İnsanda ferdi davranışın sebeplerini açıklamak için şahsiyetin oluşumu konusu bütün psikologların ilgi duyduğu ve ele almak zorunda kaldıkları temel bir olgudur. Özellikle derinlik psikologları Sigmund Freud (1875-1939), Alfred Adler (1870-1937), C. Gustav Jung (1875-1961), Erich Fromm (1900-1980)  ve diğerleri benliğin oluşumuna ayrı bir önem vermişlerdir. Sosyologlar ise konuya toplumsal ve milli kimlik açısından bakmışlardır.
Kimlik konusu psikolojik, sosyolojik ve antropolojik yaklaşım-larla ele alınan bir konudur. Zira kimlik, şahsiyet ve sosyo-kültürel yapı ile ilgili bir olgudur. Kimlik en genel tanımı ile ve yukarıda ifade ettiğimiz şekliyle “kişilerin, grupların, topluluk veya toplumların kimsiniz, kimlerdensiniz?” sorusuna verdikleri cevap olarak ifade edilmektedir.  Mesela, adım Zeki Arslantürk, Süleyman Mevlut Arslantürk’ün oğluyum, Trabzonlu’yum, Türküm ve Müslüman’ım.

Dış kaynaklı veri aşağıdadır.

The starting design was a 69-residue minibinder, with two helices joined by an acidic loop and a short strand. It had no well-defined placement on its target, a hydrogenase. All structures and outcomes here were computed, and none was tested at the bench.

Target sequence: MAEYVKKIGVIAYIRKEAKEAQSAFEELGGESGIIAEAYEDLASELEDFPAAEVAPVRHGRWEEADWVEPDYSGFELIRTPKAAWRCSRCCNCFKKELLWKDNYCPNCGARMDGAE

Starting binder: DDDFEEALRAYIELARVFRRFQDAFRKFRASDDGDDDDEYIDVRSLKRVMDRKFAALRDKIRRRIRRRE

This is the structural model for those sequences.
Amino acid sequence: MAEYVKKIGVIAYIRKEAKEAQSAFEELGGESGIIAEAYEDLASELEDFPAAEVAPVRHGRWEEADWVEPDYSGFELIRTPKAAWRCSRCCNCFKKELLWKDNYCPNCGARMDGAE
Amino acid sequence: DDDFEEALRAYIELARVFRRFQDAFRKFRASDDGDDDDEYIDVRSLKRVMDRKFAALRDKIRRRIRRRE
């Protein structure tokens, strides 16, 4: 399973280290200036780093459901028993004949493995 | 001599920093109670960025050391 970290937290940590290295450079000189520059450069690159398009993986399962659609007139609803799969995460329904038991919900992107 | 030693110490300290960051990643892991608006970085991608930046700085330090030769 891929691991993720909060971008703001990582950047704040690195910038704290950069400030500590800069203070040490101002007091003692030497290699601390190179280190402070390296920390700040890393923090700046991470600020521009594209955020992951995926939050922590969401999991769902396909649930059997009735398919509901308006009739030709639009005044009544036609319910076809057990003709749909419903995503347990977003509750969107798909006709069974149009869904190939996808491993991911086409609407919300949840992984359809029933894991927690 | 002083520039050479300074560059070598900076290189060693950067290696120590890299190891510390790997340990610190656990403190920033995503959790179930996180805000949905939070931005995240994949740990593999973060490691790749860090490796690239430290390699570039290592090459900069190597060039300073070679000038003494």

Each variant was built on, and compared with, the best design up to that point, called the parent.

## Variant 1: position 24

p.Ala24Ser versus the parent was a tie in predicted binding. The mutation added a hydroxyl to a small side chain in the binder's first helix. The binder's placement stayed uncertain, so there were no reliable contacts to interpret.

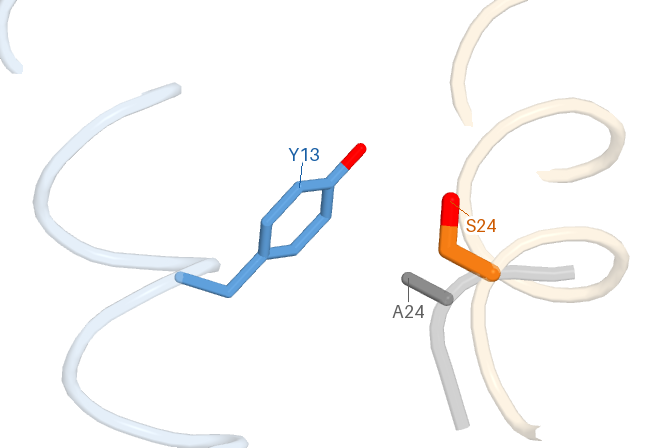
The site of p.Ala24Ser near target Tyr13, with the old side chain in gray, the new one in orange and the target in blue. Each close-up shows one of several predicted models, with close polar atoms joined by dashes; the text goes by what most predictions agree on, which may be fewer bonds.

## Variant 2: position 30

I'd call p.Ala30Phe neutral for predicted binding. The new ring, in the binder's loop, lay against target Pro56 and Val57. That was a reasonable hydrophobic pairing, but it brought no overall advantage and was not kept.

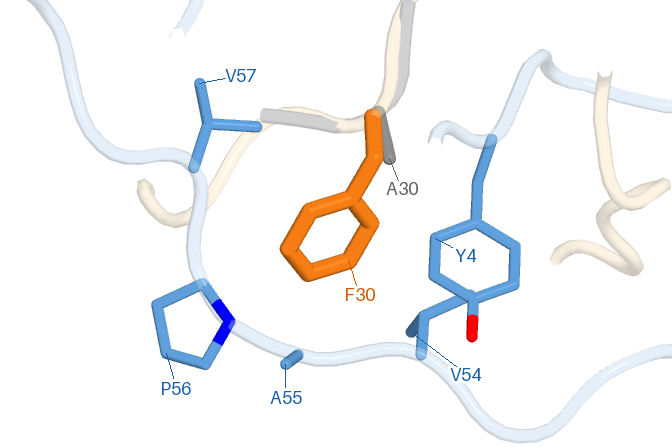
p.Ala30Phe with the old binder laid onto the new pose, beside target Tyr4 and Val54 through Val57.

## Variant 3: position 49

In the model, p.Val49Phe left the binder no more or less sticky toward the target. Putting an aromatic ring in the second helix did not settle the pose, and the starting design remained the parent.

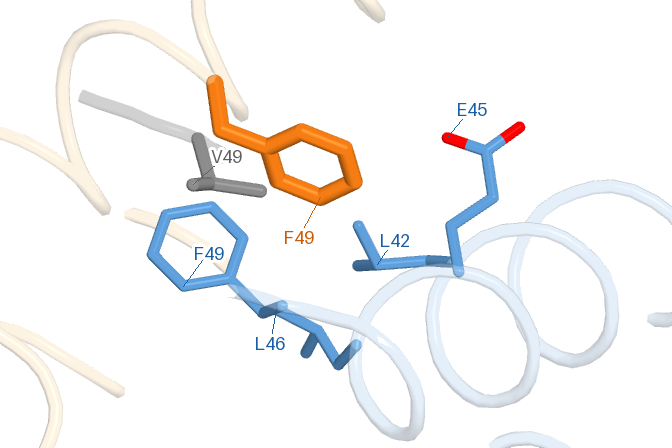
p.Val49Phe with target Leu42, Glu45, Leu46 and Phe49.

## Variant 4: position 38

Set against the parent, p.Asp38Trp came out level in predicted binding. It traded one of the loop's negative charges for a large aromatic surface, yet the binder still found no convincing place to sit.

Burada Zeki Arslantürk olmam ferdi şahsiyet ve kimliğimi, Süleyman Mevlut Arslantürk’ten doğmuş olmam aile kimliğimi, Trabzonlu olmam yerel kimliğimi ve Türk olmam milli kimliğimi ve Müslüman olmam dini kimliğimi tasvir etmektedir.

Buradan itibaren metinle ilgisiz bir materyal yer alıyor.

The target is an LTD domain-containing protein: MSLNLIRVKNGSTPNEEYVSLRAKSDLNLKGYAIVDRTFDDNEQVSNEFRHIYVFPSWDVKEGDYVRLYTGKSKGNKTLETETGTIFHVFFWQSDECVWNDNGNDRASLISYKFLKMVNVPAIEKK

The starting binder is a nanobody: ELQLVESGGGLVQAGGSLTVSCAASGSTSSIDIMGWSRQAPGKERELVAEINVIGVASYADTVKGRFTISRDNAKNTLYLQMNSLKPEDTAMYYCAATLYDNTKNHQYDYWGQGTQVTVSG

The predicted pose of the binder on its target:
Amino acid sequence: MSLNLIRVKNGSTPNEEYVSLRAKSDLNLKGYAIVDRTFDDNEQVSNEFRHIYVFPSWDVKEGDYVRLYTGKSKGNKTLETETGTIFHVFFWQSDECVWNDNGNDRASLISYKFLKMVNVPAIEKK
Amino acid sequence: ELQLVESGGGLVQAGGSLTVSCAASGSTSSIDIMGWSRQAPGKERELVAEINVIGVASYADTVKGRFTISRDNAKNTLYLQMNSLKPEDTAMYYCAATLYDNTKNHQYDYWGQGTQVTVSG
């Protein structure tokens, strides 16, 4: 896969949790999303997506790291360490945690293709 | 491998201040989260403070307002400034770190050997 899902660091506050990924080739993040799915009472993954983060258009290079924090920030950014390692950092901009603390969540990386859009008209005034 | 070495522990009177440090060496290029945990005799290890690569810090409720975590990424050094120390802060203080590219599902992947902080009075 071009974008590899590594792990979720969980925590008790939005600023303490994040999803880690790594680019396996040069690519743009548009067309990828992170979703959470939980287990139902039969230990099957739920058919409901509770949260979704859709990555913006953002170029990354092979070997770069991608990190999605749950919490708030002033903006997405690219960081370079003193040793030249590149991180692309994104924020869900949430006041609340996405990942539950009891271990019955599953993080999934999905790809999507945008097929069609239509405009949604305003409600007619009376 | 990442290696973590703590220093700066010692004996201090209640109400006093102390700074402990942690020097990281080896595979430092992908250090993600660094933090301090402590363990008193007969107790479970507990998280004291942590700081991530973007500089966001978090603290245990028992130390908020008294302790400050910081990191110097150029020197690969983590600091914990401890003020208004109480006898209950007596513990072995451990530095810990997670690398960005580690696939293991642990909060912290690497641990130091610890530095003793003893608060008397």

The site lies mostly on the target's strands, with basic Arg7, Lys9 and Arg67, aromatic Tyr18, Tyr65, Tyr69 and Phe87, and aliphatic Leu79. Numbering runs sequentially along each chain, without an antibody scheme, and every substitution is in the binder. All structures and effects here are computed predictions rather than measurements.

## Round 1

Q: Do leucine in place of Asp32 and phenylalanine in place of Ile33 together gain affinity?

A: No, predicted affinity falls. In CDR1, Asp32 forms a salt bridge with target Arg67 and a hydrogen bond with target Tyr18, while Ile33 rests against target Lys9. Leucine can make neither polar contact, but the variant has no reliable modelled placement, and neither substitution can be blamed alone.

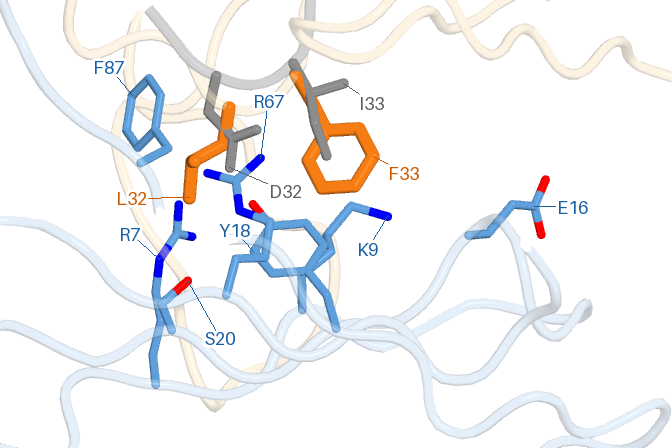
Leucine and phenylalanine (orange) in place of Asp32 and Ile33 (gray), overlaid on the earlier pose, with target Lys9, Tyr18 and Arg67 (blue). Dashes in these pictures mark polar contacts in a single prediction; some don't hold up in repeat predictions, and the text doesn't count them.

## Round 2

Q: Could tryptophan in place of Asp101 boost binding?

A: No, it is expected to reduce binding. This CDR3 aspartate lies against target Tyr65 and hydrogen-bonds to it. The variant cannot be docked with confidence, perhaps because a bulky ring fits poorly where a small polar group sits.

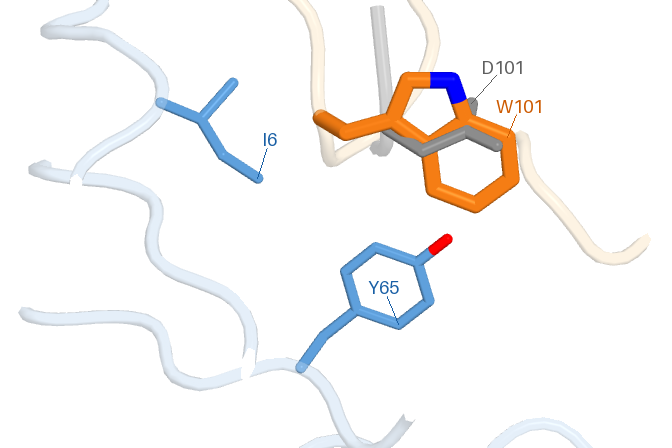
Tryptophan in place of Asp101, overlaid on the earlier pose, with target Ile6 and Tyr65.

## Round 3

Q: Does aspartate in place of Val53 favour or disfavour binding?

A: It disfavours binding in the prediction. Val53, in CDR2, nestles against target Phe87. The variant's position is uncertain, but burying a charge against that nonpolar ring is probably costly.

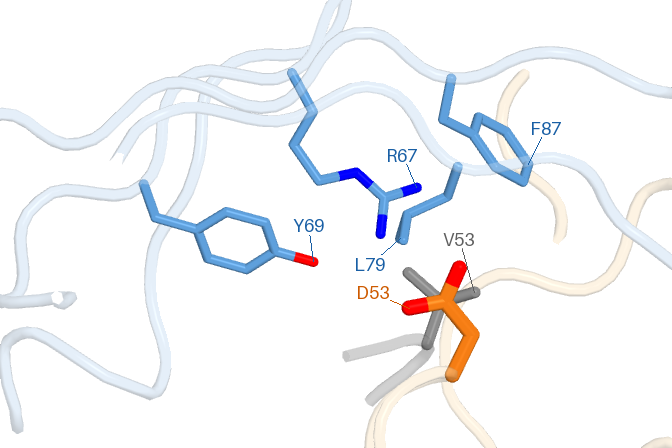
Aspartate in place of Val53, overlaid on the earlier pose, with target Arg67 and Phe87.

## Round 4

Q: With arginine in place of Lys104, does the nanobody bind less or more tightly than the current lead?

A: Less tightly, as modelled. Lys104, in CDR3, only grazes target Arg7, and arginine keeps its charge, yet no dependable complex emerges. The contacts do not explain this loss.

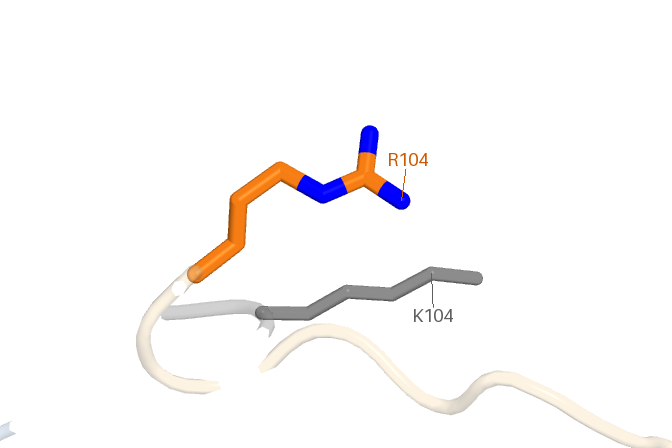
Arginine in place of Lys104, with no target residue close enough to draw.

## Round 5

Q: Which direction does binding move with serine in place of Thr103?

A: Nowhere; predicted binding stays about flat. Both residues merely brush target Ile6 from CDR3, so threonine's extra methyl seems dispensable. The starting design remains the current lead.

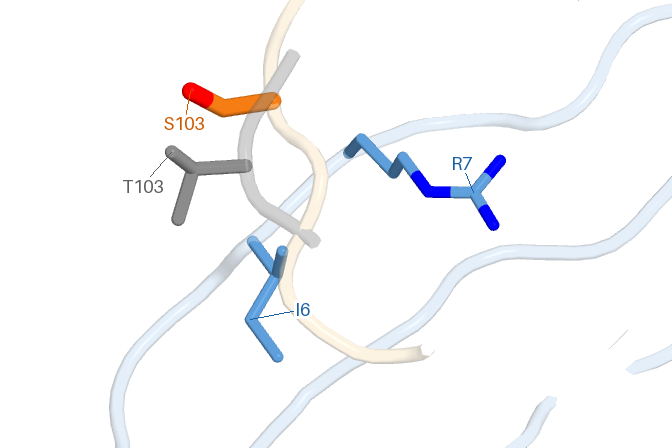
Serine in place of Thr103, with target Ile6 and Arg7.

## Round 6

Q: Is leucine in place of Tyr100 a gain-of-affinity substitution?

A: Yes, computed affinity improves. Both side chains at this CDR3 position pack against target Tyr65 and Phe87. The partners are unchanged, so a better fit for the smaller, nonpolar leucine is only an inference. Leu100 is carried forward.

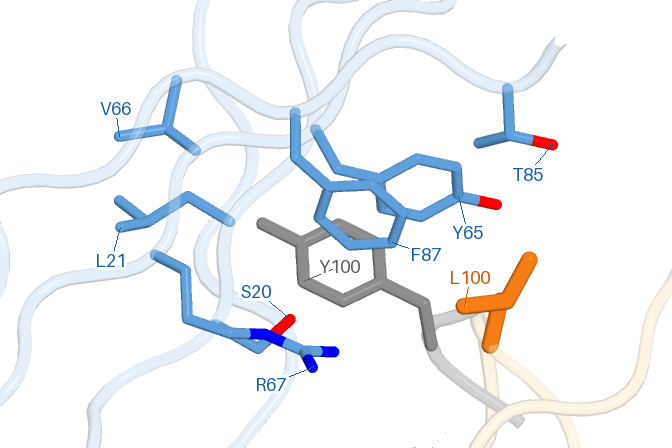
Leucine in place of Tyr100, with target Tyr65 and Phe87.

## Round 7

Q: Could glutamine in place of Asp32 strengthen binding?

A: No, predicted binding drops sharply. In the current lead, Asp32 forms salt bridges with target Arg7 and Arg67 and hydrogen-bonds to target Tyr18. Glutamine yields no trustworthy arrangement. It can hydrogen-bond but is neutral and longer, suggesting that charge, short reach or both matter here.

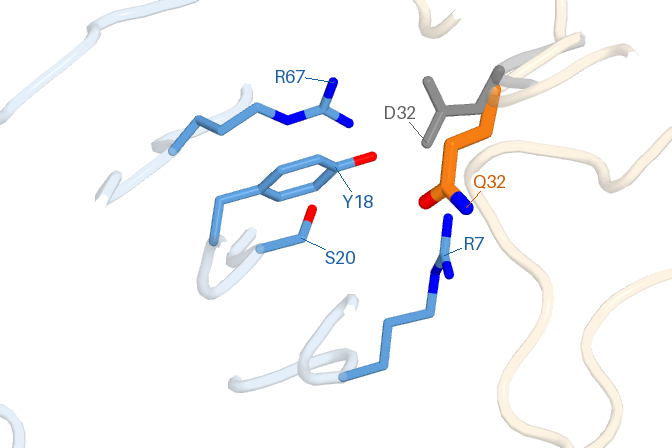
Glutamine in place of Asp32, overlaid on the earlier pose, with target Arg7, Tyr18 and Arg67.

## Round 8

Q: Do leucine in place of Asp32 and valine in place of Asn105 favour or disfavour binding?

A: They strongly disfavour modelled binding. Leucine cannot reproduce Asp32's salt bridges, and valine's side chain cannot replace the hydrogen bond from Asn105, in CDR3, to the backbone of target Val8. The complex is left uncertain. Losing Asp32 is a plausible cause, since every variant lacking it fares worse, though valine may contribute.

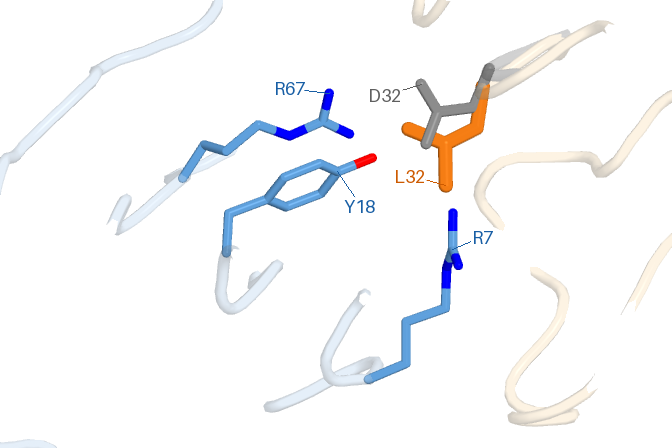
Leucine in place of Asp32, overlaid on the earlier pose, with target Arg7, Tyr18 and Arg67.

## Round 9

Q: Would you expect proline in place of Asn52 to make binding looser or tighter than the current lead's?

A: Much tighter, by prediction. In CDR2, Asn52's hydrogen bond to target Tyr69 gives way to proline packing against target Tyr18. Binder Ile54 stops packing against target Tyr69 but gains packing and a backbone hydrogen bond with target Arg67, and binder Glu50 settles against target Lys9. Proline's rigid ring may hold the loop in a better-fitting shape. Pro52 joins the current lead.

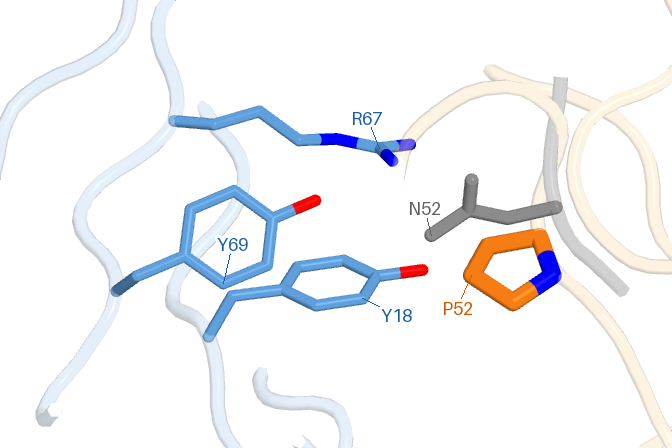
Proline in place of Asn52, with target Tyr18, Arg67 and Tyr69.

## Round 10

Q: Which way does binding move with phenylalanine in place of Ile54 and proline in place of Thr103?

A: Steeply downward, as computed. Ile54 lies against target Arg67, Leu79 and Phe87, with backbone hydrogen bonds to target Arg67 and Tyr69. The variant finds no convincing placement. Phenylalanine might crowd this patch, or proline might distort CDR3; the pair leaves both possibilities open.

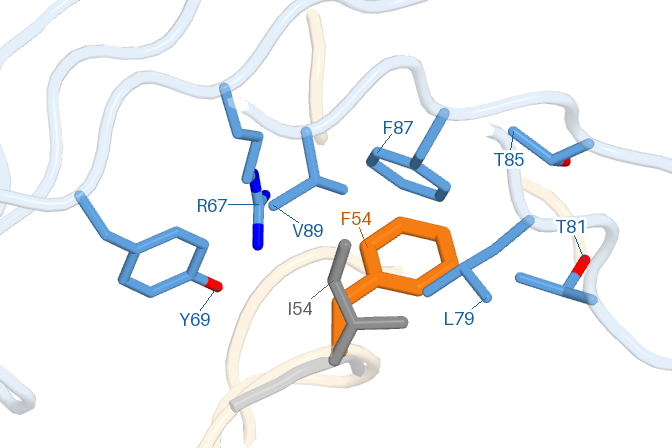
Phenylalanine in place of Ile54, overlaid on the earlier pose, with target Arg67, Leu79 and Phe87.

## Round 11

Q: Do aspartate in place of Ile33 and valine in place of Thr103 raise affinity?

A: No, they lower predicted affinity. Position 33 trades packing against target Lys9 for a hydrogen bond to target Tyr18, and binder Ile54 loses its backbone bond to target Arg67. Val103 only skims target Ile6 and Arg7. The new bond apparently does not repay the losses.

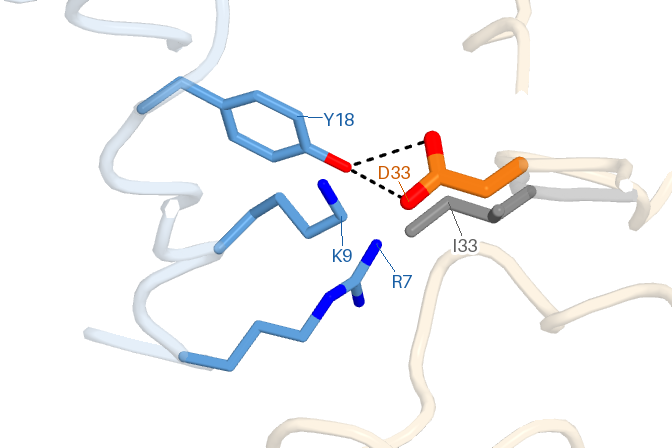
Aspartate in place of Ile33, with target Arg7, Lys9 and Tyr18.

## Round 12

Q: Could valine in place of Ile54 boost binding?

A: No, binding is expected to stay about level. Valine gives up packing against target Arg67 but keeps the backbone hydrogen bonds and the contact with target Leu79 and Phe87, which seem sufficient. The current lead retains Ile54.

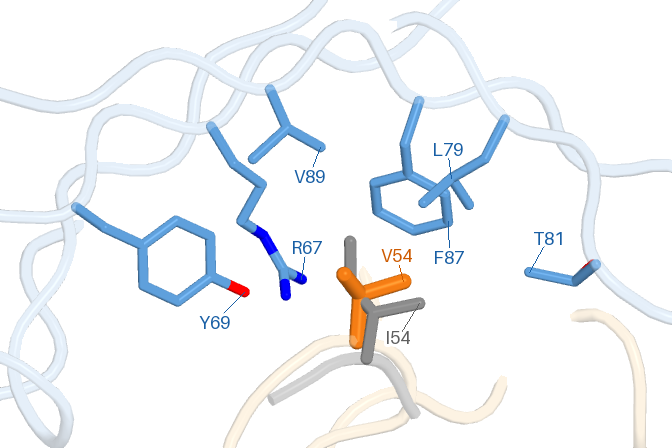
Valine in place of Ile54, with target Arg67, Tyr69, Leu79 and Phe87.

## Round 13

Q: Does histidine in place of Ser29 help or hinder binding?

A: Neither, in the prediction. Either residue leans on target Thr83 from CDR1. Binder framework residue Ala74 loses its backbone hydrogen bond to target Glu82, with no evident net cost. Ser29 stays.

Şahsiyette olduğu gibi kimlikte de ferdin veya bir sosyal grubun kendisini diğer fertlerden veya sosyal gruplardan farklı algılaması söz konusudur. Ferdin kendisini nasıl algıladığı kadar, bu algılamanın başkalarına nazaran durumunun ne olduğunun da farkında olması gerekir. Ben, biz ve siz (başkası) hakkındaki bilgisi ferde ve gruplara bir şahsiyet ve kimlik kazandırır. Ferdin ve grupların bu kimliği sosyo-kültürel şahsiyetlerinin oluşumu ile birlikte meydana gelir. Bu anlamda kimlik, belli bir toplumun kültür ve grupları içerisinde teşekkül eden bir olgudur.

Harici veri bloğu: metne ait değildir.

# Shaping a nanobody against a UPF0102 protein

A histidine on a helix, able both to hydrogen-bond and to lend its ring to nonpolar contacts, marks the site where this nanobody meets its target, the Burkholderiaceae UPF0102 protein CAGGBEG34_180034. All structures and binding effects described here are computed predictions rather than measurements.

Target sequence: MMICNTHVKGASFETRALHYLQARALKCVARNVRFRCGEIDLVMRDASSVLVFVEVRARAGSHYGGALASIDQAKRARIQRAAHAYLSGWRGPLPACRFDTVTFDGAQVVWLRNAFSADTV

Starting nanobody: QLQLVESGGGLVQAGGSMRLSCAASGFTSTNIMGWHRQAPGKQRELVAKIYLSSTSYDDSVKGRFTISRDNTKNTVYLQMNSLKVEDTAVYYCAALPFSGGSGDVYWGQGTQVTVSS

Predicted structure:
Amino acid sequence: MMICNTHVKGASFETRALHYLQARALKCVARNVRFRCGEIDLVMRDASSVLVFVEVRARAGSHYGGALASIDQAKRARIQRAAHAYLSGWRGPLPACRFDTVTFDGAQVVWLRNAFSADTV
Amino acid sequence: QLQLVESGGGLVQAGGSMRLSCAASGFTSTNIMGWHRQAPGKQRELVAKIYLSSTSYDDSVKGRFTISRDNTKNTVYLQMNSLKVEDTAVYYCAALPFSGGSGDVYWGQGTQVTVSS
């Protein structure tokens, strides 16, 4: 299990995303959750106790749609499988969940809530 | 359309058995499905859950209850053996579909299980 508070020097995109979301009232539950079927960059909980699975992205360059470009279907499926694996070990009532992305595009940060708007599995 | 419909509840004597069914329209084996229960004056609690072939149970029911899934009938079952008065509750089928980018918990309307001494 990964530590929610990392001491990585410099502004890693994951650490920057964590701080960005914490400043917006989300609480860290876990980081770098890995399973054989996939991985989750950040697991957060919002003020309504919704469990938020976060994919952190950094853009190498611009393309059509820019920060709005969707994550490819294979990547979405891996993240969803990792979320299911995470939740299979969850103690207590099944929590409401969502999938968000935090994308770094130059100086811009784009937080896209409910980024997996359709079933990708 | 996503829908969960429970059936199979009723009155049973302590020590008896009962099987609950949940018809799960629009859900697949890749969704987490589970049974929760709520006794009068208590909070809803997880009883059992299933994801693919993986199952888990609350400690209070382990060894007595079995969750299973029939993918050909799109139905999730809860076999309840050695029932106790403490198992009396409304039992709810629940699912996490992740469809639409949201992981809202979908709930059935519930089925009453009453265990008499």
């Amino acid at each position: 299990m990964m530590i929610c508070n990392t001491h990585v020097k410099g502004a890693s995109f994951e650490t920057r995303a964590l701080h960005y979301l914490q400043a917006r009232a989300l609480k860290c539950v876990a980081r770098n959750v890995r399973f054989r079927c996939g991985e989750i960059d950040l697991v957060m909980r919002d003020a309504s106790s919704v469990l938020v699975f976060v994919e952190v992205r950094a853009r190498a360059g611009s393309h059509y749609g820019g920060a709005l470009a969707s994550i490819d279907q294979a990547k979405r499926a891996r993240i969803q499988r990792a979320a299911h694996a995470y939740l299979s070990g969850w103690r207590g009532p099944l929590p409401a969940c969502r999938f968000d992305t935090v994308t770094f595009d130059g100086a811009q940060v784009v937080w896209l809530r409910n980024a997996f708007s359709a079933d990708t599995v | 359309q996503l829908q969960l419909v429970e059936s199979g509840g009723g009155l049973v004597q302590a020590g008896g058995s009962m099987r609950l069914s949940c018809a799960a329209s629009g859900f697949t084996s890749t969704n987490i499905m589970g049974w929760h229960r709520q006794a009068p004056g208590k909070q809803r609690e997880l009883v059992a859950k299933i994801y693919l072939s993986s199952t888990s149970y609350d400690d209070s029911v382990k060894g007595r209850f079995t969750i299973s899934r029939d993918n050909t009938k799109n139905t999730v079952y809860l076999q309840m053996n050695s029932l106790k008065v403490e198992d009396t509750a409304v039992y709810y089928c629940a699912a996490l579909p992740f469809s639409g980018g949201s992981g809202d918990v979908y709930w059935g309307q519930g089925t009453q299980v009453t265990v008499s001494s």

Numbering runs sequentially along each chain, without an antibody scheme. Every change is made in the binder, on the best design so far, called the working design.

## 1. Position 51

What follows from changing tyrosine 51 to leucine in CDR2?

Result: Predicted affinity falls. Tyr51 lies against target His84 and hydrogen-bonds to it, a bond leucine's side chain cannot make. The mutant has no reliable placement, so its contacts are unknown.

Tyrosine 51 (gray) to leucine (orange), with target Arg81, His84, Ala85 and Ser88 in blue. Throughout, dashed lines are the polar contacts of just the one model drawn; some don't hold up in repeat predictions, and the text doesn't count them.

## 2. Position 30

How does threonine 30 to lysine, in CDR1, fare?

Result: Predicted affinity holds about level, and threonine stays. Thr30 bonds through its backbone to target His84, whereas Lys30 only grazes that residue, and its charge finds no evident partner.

Kimliği “benlik duygusu” veya “toplumun diğer unsurlarının bize karşı tepkilerinden, tutum ve davranışlarından edinilen izlenimler” diye tanımladığımızda kimliğin ferdi (psikolojik) bir olgu olduğuna ve sosyal grubun etkisinde teşekkül ettiğine işaret etmiş olmaktayız. Halbuki kimliğin sosyolojinin konusunda yer alabilmesi için fertler arası bir yapı kazanması gerekir. Bu da grup şuuruna; birlikte mensubiyet duygusuna sahip olmakla mümkün olur. Ortak kültüre sahip olan ve bu kültürü hayat nizamı olarak benimseyen fertler ortak bir kimliğe de sahip olurlar. Bu anlamda sosyo-kültürel kimlik, ferdin sosyo-kültürel yapı içerisindeki yeri ve mensubiyetidir. Fertle toplum arasındaki münasebetten doğan; fertte gerçekleşmesine rağmen ferdi toplumla bütünleştiren tutum ve davranışların fertteki görünümü olmaktadır. Diğer bir tanımla sosyo-kültürel kimlik, mensup olunan kültürün fertte ve gruplarda somutlaşmasıdır. Zaten kültür, kendisini temsil etmesi için ferde kendi kimliğini vermektedir. Fert de elde ettiği bu kimlikle kendini, tanımlamakta ve ifade etmektedir.
Bir toplumda tek bir hâkim kültür bulunur, o da hâkim milletin kültürüdür. Daha açık söyleyecek olursak, bir toplumda birden çok hâkim kültürün bir arada yaşaması mümkün değildir. Belli bir kültür diğer kültürleri etkisi altına alır ve kendisine bağlar. Kültürler hâkim kültürün şemsiyesi altında bir bütün meydana getirirler. Hâkim kültür alt kültürlerin bir matematik toplamı değil fonksiyonel ve mana etrafında bütünleşmiş halidir. Alt kültürler her defasında üst kültürün bir parçası olduklarının ve üst kültüre mensubiyetlerinin şuurunda olmalıdırlar. Aksi takdirde; alt kültürlerin bağımsızlığı, farklı kimliklerin oluşmasına neden olur ve toplum (milli devlet) parçalanma ile karşı karşıya kalır.